From Cornelis Drebbel
Jump to navigation Jump to search

Over Johannes Sibertus schrijft Wikipedia:

"Johannes Sibertus Kuffler, ook Küffler, Koffler (Keulen, 6 januari 1595 – Londen, 4 maart 1677) was een uitvinder, verver en scheikundige van Duitse puriteins protestantse afkomst.[1]

Hij begon samen met zijn broer Abraham een succesvolle ververij in Leiden. Het succes was vooral gebaseerd op de kunst van het textiel verven met cochenille en de kleur te fixeren met tinzouten. Dit was een vinding van Cornelis Drebbel die de broers "geërfd" hadden toen ze met twee dochters van Drebbel trouwden. De Küfflers probeerden meer vindingen van hun inventieve schoonvader te gelde te maken. Het recept van het color Kufflerianus of Bow dye werd zorgvuldig geheimgehouden en de fel rode kleur werd in heel Europa gebruikt. [3] Ze verhuisden naar Londen[4]. Daar probeerden ze met veel tijd, geld en moeite om het Cromwell regime te interesseren in een 'geheim wapen' (een soort torpedo) dat ingezet kon worden tegen schepen. Ze schreven een petitie aan Richard Cromwell en er werd een succesvolle proef gedaan. Door de restauratie van Charles II kwam hier verder niets van.

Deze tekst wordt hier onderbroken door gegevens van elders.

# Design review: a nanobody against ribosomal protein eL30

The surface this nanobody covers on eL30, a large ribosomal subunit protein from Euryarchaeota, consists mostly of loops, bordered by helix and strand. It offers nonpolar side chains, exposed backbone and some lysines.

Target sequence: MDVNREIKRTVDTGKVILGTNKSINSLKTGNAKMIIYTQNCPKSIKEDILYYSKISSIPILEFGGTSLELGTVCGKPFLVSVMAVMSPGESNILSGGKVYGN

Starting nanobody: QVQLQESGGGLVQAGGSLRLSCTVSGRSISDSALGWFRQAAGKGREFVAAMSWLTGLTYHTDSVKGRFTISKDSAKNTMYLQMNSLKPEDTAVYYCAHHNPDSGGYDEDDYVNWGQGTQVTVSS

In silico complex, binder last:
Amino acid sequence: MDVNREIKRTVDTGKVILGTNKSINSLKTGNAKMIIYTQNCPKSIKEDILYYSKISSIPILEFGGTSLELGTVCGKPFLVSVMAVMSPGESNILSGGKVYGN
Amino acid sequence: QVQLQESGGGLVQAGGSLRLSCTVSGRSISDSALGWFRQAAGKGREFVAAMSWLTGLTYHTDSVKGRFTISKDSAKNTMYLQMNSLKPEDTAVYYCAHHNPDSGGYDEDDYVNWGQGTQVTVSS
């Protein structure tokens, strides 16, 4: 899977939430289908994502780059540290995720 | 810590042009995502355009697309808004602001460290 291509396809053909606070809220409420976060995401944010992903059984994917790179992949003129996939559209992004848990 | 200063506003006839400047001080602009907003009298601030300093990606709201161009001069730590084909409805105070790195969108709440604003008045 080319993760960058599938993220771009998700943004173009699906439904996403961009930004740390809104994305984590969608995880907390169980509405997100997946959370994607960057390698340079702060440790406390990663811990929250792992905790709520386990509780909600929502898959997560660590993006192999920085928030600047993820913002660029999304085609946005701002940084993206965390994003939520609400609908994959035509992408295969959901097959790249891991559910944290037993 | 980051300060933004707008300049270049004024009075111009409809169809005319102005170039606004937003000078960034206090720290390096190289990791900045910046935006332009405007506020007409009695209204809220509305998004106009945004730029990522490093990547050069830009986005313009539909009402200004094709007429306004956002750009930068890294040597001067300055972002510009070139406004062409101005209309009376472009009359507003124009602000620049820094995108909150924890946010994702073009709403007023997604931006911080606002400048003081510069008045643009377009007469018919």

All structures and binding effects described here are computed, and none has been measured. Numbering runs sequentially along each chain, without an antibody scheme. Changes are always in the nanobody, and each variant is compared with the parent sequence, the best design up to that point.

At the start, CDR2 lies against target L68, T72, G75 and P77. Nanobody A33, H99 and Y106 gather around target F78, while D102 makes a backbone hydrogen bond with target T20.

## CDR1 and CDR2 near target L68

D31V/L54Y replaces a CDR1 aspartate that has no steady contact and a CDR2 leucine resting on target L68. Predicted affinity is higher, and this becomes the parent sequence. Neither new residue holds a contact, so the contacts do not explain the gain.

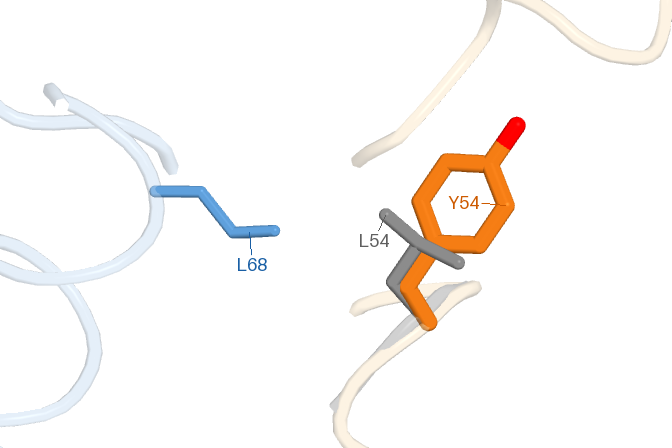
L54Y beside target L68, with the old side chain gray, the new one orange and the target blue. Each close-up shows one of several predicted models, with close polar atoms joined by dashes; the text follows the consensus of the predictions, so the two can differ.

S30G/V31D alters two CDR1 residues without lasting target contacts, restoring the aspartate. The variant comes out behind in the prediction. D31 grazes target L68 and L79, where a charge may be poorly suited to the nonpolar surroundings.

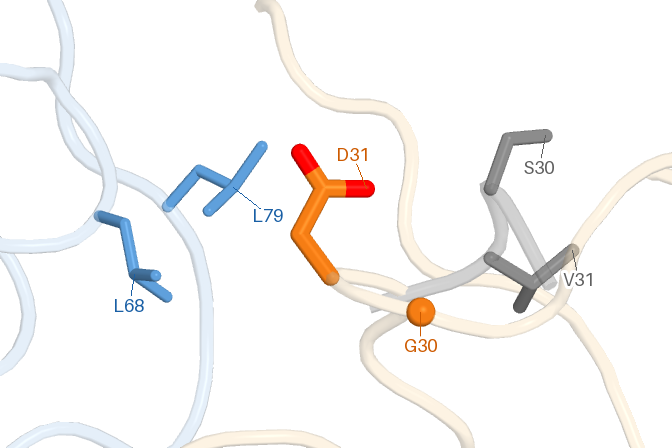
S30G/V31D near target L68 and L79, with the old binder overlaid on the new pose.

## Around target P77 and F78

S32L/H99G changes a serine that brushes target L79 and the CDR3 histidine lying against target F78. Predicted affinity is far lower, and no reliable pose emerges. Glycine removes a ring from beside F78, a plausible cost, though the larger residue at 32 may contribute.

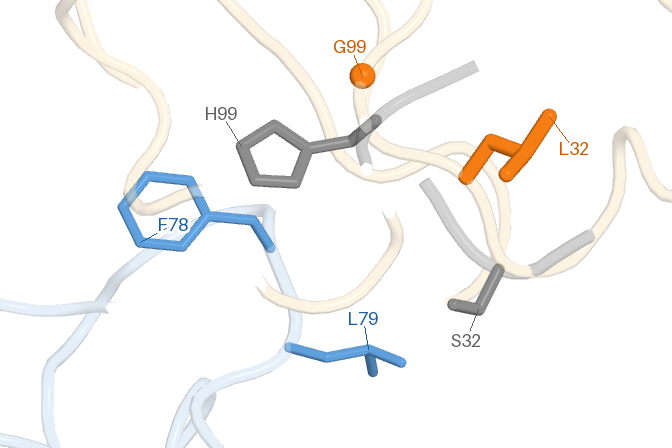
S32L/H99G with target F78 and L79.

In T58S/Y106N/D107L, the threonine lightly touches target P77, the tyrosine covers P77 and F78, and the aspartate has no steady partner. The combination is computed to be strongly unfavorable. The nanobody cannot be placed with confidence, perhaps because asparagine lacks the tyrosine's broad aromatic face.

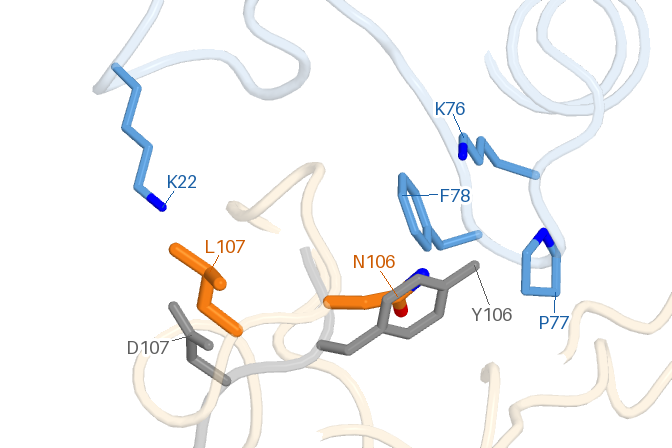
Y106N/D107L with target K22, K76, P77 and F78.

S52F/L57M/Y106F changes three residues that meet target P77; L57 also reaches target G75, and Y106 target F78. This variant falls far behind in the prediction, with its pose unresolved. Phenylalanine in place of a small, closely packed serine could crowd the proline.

Net als zijn schoonvader droeg hij bij aan technologische ontwikkelingen. In hoeverre die vindingen van Johannes zelf waren of gebaseerd op Drebbels nalatenschap is niet duidelijk. Hij ontwikkelde voor de Prins van Oranje een type broodoven dat draagbaar was en bijzonder geschikt was om een leger van voedsel te voorzien. Daarin werd een zelf-regulerende klep gebruikt.[5]. Hij demonstreerde een werkende broedmachine voor de Royal Society.

Hij hoorde ook bij de experimentele alchemisten. Op het landgoed Hulkestein bij Arnhem verzamelden zich verschillende geloofsgenoten zoals Johann Rudolph Glauber, Johann Moriaen en Benjamin Worsley.[6]

Hij verkreeg in 1618 een doktersgraad van de Universiteit van Padua.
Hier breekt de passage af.